- **EXERCISE OBJECTIVE**
Gather all lines in the entries below that include the word "blue".

- **DATA FOR THIS EXERCISE**
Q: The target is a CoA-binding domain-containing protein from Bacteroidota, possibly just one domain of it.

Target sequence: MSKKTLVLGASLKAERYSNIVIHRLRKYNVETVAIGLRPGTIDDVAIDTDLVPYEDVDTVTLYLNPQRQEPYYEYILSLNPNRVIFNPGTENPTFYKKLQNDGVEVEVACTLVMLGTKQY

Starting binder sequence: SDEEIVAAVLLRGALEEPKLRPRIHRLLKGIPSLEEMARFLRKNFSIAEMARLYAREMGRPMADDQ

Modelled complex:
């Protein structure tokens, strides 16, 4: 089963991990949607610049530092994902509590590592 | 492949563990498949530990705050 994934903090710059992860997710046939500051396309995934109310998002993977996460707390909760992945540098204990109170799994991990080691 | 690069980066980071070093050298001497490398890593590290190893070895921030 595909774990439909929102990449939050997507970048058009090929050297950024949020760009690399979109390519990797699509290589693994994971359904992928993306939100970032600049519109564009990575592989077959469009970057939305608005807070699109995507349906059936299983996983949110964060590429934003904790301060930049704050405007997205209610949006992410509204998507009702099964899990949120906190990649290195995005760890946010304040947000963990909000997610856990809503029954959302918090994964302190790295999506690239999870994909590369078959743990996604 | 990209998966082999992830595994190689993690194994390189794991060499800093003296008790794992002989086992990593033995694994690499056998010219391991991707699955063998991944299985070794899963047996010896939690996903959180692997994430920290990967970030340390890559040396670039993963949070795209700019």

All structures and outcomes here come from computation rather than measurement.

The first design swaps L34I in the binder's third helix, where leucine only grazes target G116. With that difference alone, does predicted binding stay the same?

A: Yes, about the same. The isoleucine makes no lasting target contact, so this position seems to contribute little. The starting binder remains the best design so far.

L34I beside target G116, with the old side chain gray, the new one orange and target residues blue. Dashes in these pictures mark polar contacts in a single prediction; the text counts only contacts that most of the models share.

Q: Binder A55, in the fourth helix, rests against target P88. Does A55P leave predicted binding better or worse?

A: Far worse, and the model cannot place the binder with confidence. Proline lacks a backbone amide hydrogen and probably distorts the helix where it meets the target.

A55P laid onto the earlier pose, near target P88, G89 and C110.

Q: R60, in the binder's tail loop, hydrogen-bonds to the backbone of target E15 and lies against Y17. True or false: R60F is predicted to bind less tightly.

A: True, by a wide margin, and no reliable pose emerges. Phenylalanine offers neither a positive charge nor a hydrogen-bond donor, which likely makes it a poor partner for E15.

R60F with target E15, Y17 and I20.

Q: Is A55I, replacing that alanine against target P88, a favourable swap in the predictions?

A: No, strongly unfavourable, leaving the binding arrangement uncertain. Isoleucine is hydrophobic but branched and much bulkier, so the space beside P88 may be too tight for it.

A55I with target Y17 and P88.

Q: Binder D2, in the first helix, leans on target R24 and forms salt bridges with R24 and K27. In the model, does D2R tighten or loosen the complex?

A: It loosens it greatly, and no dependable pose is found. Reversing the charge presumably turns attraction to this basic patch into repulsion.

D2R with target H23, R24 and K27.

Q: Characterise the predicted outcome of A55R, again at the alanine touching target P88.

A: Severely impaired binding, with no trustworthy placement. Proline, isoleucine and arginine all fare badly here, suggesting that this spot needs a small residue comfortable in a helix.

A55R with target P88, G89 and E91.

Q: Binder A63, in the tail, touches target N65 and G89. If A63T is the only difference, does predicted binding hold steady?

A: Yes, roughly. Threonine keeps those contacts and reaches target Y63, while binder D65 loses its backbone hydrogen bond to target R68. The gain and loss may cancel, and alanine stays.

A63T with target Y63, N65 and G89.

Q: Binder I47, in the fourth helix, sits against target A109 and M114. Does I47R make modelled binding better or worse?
---
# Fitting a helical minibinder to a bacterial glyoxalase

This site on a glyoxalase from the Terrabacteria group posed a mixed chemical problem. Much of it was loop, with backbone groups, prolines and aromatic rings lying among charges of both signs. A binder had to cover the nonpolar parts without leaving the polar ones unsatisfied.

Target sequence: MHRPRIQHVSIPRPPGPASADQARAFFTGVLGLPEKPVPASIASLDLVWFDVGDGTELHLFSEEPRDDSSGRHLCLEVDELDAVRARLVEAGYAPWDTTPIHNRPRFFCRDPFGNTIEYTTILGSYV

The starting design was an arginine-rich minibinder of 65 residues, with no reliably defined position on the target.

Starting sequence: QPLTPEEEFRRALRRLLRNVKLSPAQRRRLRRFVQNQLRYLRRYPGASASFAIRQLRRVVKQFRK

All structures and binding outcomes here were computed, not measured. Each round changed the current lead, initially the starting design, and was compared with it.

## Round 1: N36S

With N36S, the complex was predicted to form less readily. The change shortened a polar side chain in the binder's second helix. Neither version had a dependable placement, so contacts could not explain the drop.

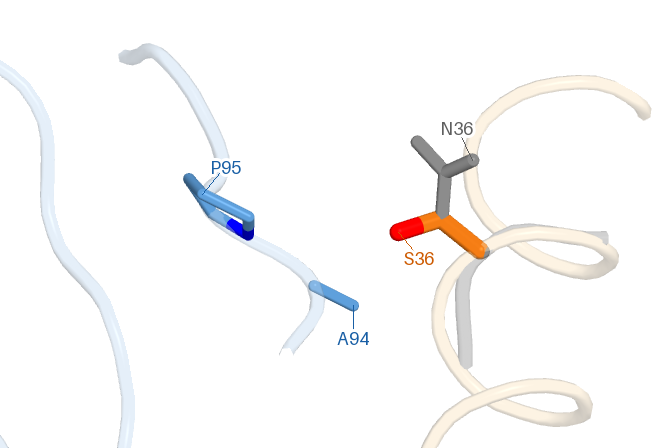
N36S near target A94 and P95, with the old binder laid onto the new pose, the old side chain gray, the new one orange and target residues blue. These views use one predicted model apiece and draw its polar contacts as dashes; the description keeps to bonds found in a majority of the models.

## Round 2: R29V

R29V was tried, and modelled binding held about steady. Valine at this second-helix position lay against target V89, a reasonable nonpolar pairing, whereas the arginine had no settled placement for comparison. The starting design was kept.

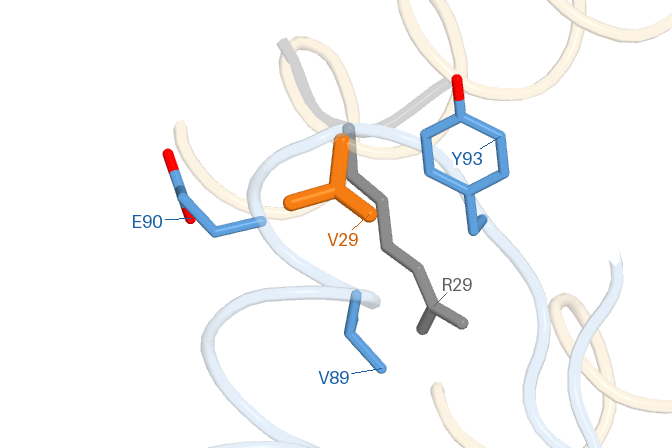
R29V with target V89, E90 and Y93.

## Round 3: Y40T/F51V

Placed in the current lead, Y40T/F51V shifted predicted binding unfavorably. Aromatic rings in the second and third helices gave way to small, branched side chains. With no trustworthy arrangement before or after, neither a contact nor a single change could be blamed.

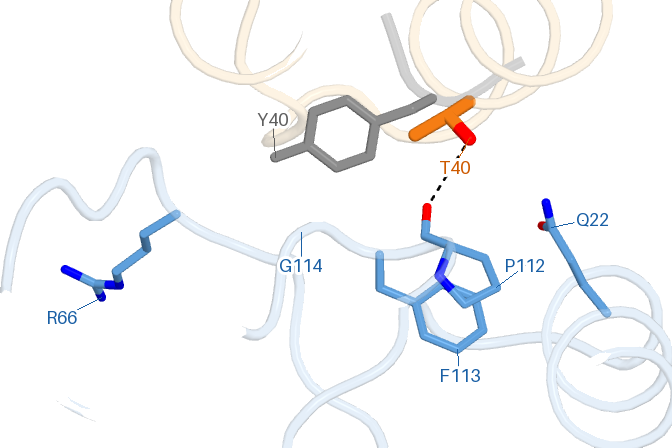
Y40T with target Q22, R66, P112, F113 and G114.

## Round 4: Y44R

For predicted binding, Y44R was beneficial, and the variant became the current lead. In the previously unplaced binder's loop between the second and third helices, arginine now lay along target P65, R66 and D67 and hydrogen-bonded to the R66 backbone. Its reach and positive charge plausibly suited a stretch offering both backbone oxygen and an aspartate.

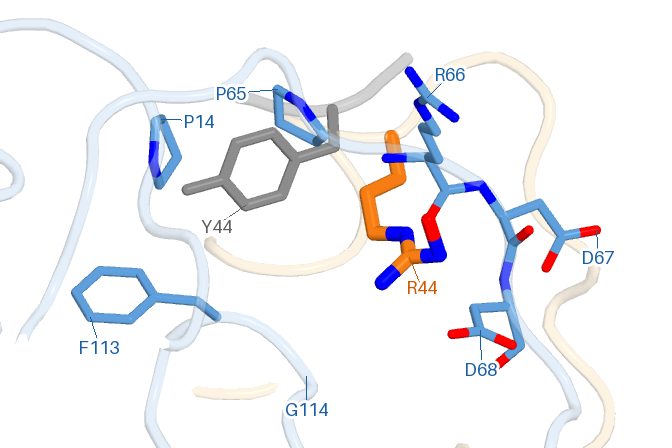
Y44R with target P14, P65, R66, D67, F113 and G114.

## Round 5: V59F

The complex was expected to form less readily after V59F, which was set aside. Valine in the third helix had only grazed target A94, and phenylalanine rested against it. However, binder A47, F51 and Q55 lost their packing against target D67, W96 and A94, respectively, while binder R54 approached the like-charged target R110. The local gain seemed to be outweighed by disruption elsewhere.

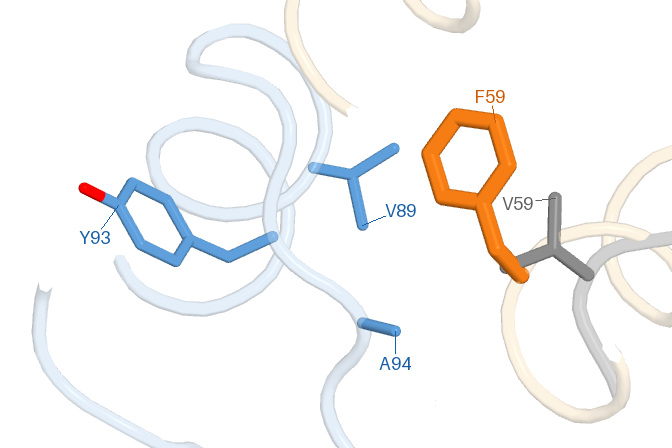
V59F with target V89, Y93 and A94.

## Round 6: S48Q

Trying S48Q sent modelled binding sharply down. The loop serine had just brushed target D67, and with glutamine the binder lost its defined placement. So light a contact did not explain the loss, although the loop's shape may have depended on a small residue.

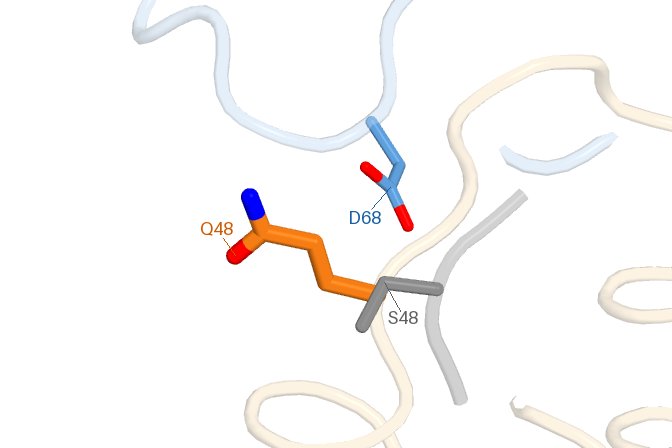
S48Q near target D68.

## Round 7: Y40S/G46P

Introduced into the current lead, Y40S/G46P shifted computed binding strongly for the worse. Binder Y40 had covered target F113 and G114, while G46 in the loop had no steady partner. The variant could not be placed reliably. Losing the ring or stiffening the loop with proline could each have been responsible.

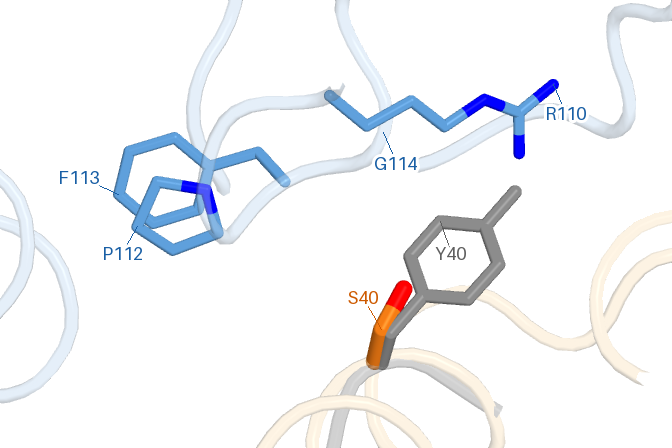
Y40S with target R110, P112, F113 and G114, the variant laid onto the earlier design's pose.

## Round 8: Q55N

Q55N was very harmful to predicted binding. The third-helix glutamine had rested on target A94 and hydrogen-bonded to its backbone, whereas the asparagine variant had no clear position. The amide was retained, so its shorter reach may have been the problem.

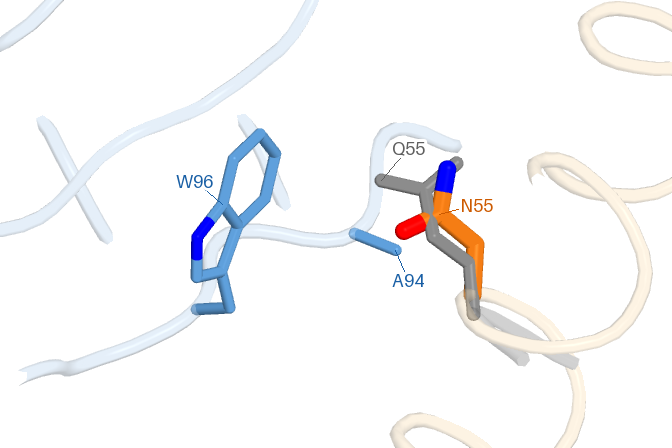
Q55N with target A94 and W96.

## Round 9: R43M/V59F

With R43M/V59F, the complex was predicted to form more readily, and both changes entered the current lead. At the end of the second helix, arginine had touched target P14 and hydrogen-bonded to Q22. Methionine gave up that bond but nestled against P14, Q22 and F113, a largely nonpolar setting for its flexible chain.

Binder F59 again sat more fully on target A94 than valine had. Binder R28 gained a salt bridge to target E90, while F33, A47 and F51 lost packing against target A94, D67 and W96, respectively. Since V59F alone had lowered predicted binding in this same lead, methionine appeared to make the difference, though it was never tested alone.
* * *
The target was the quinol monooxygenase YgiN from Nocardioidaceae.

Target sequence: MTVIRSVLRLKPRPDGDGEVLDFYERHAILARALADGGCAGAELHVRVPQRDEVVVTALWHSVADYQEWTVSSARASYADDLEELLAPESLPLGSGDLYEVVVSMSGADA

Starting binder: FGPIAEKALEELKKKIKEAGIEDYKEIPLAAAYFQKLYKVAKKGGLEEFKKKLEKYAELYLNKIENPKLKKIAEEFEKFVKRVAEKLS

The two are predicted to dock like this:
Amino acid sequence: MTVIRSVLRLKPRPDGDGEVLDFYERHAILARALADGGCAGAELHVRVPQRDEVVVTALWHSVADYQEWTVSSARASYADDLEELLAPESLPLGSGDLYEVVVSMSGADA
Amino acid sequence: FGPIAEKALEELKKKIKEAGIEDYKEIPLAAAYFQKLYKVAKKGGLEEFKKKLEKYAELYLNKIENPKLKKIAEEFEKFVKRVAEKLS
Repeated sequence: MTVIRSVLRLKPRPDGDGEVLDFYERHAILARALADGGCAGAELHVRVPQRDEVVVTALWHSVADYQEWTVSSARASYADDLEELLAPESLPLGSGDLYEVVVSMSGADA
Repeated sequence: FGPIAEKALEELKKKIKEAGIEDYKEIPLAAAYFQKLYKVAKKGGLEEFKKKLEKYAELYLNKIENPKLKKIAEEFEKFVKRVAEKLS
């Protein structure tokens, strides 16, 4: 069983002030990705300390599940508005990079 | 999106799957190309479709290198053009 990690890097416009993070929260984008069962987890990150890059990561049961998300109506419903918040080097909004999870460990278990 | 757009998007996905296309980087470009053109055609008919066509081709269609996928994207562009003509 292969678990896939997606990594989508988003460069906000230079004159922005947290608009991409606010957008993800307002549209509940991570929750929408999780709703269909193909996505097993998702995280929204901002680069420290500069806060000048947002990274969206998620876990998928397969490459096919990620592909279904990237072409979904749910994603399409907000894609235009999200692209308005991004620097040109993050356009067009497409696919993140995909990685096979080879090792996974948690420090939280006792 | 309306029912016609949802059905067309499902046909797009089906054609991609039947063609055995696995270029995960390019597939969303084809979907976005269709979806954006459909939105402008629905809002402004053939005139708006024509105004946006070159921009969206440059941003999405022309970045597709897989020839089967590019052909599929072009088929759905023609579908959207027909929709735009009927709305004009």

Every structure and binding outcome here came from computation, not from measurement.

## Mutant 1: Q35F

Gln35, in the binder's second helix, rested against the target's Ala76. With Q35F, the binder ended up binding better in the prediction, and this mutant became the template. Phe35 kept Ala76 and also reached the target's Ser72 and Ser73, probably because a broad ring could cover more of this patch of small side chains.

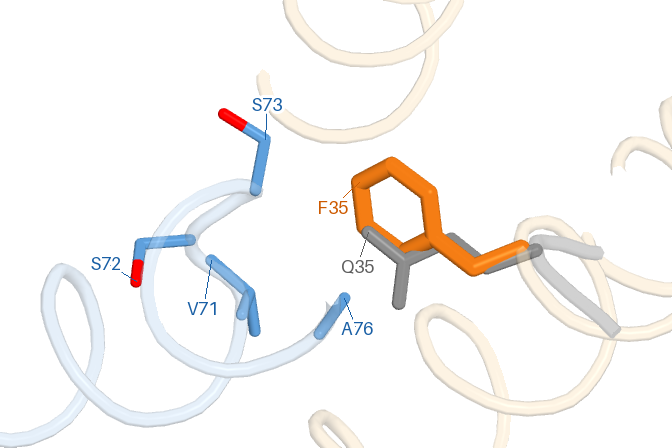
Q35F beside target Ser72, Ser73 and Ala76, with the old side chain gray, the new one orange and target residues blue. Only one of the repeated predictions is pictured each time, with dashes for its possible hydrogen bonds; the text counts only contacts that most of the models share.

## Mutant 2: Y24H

- **SOLVED EXERCISE**
L34I beside target G116, with the old side chain gray, the new one orange and target residues blue. Dashes in these pictures mark polar contacts in a single prediction; the text counts only contacts that most of the models share.
N36S near target A94 and P95, with the old binder laid onto the new pose, the old side chain gray, the new one orange and target residues blue. These views use one predicted model apiece and draw its polar contacts as dashes; the description keeps to bonds found in a majority of the models.
Q35F beside target Ser72, Ser73 and Ala76, with the old side chain gray, the new one orange and target residues blue. Only one of the repeated predictions is pictured each time, with dashes for its possible hydrogen bonds; the text counts only contacts that most of the models share.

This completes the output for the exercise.